There are enough role models, and we don’t even have to travel far to find them: France, for example, has introduced a tax break for start-ups in their first years of business. Its President Emanuel Macron recently announced a new fund of ten billion euros that will be invested in growth companies, start-ups and new technologies. Still a small sum compared to the tech investment fund of 93 billion dollars raised by the Japanese corporation Softbank – with money from Saudi Arabia, Abu Dhabi and several US tech firms like Apple. But such a fund would be a first step that Germany also needs to take.
4. We need a plan…
…a big project that shows the positive potential of digitalisation and also drives the digital economy beyond that. A completely digitalised administration would be such an idea – including the entire health sector. No more waiting times in citizen’s offices, quick answers to all questions, swiftly processed permits and permanent access to your most recent blood tests from the doctor’s surgery: the quality of life of millions of people would increase, especially of people living outside of the urban conurbations.
This would give young companies and technology providers a major boost. They could apply for tenders, develop new applications and then also sell these technologies to companies and possibly other countries. We would need companies from the most diverse sectors: specialists in artificial intelligence, database pros and internet security experts.
5. We won’t manage it alone
It’s not only US funds that are investing billions in their growth companies, but also their Chinese counterparts. Almost unnoticed by the rest of the world, gigantic players have emerged there: internet firm Tencent, for example, is investing in some of the most successful internet companies in the world, including gaming providers, social networks, virtual shopping centres and recently also electric cars.
Compared to their American and Chinese competitors, European start-ups have, as well as the lack of funds, another disadvantage. They have to respect new rules for every European country. Only a joint European domestic market for digital products could solve this problem, according to Stefan Schaible, who is responsible for the Roland Berger consultancy’s business in Germany, with the same regulation and data protection laws in the entire eurozone. The result would be a new, digital Europe.
Such a digital industrial policy could also bring Europe even closer together. Germany and its neighbours could work together to define which areas of the digital economy should be promoted in particular – like China is doing, for example. And at the same time, countries like France and Germany could join forces to raise larger funds to finance technology.

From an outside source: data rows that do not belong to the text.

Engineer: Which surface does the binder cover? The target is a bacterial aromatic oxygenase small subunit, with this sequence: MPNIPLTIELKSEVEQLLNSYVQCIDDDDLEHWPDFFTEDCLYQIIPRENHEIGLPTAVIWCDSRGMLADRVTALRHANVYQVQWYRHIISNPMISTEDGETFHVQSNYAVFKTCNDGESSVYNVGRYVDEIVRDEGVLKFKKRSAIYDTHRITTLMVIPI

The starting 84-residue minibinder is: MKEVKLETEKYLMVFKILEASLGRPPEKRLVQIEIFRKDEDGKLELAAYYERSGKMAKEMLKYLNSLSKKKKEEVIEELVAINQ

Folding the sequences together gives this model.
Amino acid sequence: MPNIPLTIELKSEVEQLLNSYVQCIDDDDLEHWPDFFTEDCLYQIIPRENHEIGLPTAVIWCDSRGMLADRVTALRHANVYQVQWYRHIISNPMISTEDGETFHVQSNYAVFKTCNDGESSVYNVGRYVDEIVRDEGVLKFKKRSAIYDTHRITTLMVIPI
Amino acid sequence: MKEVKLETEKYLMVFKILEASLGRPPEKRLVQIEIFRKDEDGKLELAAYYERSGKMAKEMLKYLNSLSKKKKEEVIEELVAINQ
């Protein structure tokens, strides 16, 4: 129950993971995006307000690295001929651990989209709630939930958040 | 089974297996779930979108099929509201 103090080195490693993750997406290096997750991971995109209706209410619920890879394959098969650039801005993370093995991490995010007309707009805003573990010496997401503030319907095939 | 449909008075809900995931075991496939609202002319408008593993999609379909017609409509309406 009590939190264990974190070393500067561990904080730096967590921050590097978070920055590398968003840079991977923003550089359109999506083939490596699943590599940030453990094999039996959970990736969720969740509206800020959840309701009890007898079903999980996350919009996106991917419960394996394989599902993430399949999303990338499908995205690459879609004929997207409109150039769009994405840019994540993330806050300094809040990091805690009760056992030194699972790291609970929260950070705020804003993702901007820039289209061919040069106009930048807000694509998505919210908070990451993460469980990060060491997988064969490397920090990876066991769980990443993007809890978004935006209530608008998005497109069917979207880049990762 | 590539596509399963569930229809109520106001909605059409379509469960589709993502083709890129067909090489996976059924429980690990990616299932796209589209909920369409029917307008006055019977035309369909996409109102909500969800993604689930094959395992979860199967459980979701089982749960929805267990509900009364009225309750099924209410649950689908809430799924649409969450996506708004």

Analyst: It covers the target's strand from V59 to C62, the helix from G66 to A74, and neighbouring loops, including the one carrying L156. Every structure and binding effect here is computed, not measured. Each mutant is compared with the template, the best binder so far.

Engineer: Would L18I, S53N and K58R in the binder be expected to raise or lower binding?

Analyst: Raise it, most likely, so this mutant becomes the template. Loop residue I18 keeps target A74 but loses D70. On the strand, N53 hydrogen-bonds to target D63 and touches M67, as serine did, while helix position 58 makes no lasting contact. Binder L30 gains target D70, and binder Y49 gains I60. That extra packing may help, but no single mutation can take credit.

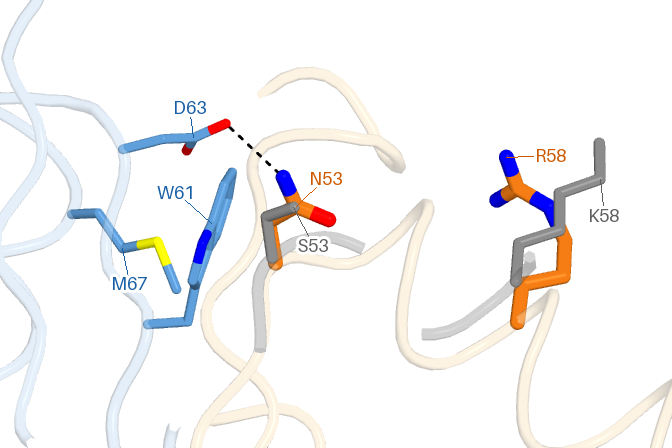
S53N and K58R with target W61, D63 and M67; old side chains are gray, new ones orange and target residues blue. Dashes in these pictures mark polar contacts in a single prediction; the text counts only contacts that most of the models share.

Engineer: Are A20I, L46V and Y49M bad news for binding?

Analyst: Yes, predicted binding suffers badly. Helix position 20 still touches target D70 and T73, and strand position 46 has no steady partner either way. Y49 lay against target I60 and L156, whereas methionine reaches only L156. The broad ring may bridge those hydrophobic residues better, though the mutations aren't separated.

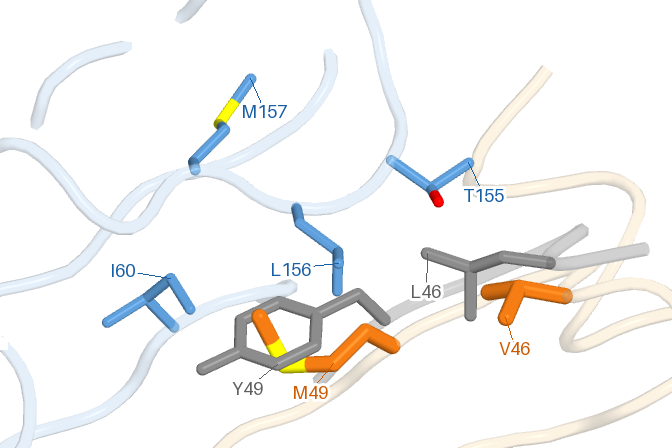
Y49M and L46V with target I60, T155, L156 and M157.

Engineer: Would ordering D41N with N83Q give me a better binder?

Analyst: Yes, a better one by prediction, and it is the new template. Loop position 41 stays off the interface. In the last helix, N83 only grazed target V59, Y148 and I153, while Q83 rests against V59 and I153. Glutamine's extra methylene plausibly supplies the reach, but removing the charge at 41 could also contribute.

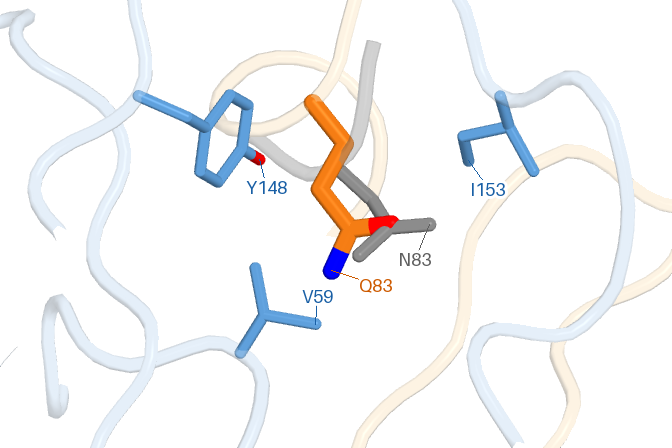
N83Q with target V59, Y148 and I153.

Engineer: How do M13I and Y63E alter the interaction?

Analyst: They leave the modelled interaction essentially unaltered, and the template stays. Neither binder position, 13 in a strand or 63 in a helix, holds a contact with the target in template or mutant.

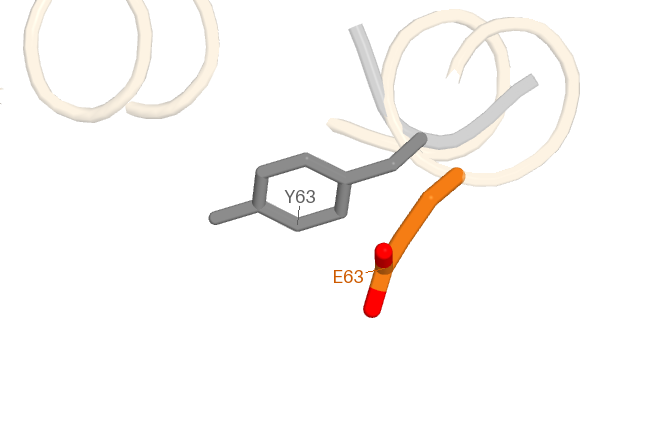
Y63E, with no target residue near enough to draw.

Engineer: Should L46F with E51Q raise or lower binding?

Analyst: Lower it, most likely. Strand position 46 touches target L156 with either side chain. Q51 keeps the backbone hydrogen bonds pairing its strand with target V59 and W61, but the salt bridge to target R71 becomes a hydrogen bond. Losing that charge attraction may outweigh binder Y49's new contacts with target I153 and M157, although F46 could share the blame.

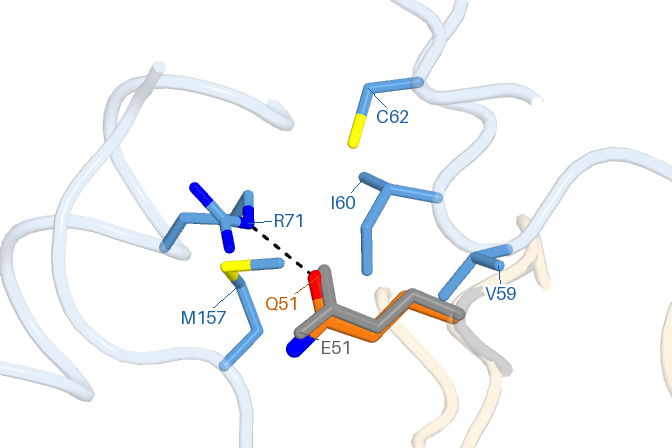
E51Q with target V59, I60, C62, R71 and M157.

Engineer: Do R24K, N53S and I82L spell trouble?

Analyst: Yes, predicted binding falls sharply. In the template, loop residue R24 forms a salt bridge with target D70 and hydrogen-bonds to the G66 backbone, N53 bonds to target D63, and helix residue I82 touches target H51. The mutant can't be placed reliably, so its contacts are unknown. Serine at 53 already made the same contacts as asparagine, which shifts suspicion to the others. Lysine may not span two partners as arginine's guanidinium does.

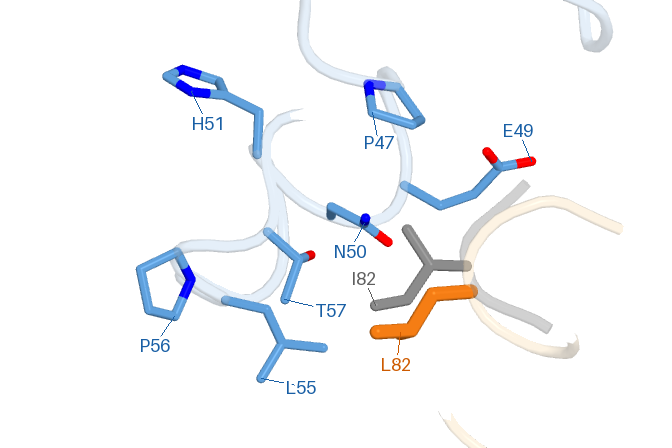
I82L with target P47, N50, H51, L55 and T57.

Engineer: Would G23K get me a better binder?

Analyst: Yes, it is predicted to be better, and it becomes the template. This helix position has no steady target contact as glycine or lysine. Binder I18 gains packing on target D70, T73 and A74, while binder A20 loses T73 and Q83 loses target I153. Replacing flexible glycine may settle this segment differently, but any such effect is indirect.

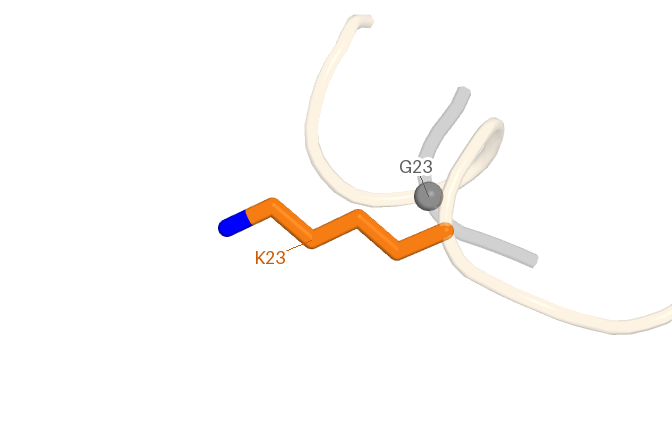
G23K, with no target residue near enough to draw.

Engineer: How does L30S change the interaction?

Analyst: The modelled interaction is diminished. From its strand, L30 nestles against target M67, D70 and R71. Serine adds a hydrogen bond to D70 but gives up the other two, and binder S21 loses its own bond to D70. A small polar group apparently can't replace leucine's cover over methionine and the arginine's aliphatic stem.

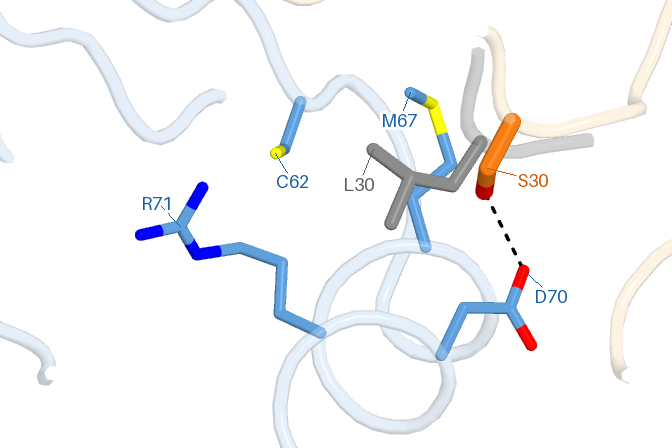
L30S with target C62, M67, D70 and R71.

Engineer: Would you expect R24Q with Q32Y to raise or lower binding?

If we don’t manage to create such a European Union for the digital future, there will be unpleasant times ahead. After all, it’s becoming increasingly clear: the boundaries of the future are no longer only blurring between political systems, between East and West, between democracies and autocracies. The new boundary is blurring between countries that are resting on their laurels in the industrially-dominated world and those who are making a foray into the new age.
We know from history that disruptive changes start off slowly. Almost invisibly, in fact. And then it all happens very quickly and suddenly – as shown by the slump in sales of Nokia phones following its record year of 2007.
This progression of disruptions is what makes this development so dangerous. After all, once the collapse has already begun because the business has been stirred up by a new player, it’s usually already too late.
Let’s make sure Germany doesn’t let things get that far. We can still prevent a Nokia moment from happening. But we don’t have much time left.